In erster Linie wird dieser Verschleiß aus Spurrillen bestehen, die an warmen Sommertagen gezogen werden. Die damit einhergehende Ritzenbildung im Teer wird nachfolgend dazu führen, dass im Winter der Frost eindringen kann, woraufhin die oberste Belagschicht wegbröselt. Dies wird überall geschehen, da PKW alle Straßen befahren können, während LKW dagegen meist nur auf Hauptverkehrsachsen unterwegs sind.

Daraus ergeben sich zwei Konsequenzen. Einmal steigt der Reifenabrieb auf dem unebenen Straßenbelag und dann müssen viel mehr Straßen viel öfters repariert werden.

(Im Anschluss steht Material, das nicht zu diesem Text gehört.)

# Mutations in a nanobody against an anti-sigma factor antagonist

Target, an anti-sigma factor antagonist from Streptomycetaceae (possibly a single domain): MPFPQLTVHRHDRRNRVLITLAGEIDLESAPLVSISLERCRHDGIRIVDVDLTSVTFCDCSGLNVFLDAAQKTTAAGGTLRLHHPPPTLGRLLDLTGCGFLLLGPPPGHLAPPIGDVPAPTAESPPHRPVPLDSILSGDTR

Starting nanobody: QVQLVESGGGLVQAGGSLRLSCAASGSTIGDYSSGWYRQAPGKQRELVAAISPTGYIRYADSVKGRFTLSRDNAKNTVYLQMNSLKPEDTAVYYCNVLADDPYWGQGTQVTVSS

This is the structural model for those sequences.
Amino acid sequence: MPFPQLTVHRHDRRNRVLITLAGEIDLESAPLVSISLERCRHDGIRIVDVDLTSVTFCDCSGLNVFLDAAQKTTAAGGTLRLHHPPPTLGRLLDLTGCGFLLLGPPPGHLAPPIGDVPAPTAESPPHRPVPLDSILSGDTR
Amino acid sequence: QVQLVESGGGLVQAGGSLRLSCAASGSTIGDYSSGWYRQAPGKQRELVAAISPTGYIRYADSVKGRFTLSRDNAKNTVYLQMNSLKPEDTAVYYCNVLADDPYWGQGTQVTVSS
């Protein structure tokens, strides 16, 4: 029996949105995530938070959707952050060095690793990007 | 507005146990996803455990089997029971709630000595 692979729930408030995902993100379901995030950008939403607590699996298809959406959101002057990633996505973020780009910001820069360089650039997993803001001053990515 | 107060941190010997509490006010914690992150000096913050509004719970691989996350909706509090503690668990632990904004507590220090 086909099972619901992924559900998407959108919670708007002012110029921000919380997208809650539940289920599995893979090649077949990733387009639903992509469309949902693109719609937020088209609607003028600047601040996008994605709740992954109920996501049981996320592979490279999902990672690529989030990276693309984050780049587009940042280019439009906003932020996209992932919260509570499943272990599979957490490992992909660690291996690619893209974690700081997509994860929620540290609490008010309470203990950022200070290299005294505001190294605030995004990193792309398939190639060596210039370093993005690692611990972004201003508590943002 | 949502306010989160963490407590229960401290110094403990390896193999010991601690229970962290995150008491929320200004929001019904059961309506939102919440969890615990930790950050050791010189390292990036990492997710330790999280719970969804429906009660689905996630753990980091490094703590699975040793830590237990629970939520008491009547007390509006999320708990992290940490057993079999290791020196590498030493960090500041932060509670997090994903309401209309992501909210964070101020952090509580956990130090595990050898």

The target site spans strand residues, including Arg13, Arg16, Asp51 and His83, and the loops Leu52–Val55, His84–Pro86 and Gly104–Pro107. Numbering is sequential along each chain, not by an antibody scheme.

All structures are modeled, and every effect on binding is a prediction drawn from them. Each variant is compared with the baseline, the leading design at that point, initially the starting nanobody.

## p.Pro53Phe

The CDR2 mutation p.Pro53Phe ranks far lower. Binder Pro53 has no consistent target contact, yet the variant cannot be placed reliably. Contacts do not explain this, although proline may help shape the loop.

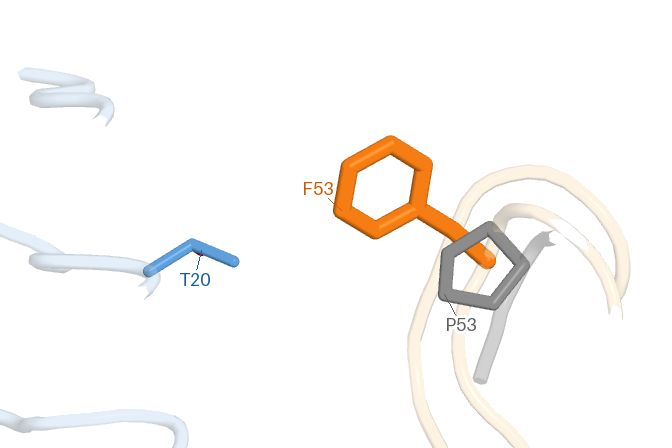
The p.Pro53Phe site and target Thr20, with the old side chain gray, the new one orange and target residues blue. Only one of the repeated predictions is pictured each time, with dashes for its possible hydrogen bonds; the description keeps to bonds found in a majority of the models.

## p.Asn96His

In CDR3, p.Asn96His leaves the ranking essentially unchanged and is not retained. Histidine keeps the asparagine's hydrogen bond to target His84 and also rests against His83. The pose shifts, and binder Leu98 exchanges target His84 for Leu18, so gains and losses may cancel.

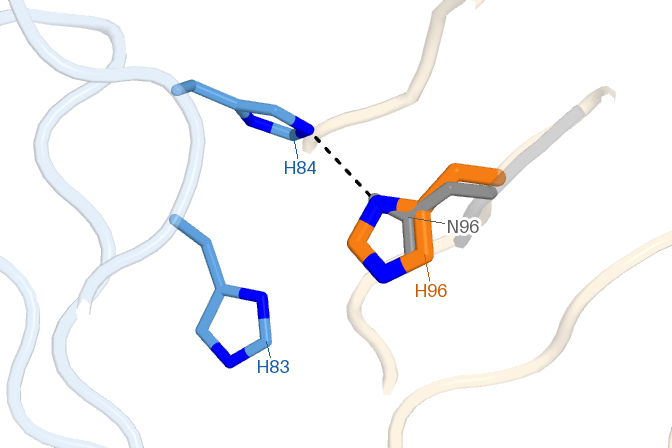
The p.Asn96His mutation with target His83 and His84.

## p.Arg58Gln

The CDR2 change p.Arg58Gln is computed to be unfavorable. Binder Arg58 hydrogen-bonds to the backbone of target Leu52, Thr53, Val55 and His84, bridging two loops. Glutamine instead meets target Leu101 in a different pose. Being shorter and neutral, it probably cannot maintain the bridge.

Beides fällt mit voller Wucht auf Elektroautobesitzer zurück:

  1. Das Intervall für den Kauf neuer Reifen sinkt weiter, vor allem da sich die Relevanz der Reifenqualität analog zum zunehmendem Fahrzeuggewicht verhält.
  2. Entweder wird die KFZ-Steuer erhöht oder aber eine Maut oder sonstige Sondergebühren eingeführt, um die Kosten für die vermehrten Straßenarbeiten auf die Autobesitzer umzulegen.
  3. Die Notwendigkeit zur Umfahrung von Baustellen wird noch mehr Zeit kosten, als es heute schon der Fall ist.
  4. Eventuell könnte es trotz allem zu temperaturabhängigen Fahrverboten kommen, wie ich sie ganz oben umrissen habe. Jedoch mit dem Unterschied, dass alle davon betroffen sind und nicht nur die kleine Minderheit der LKWs, die in meinem Modell lediglich ihre Zuladung verringern müssten.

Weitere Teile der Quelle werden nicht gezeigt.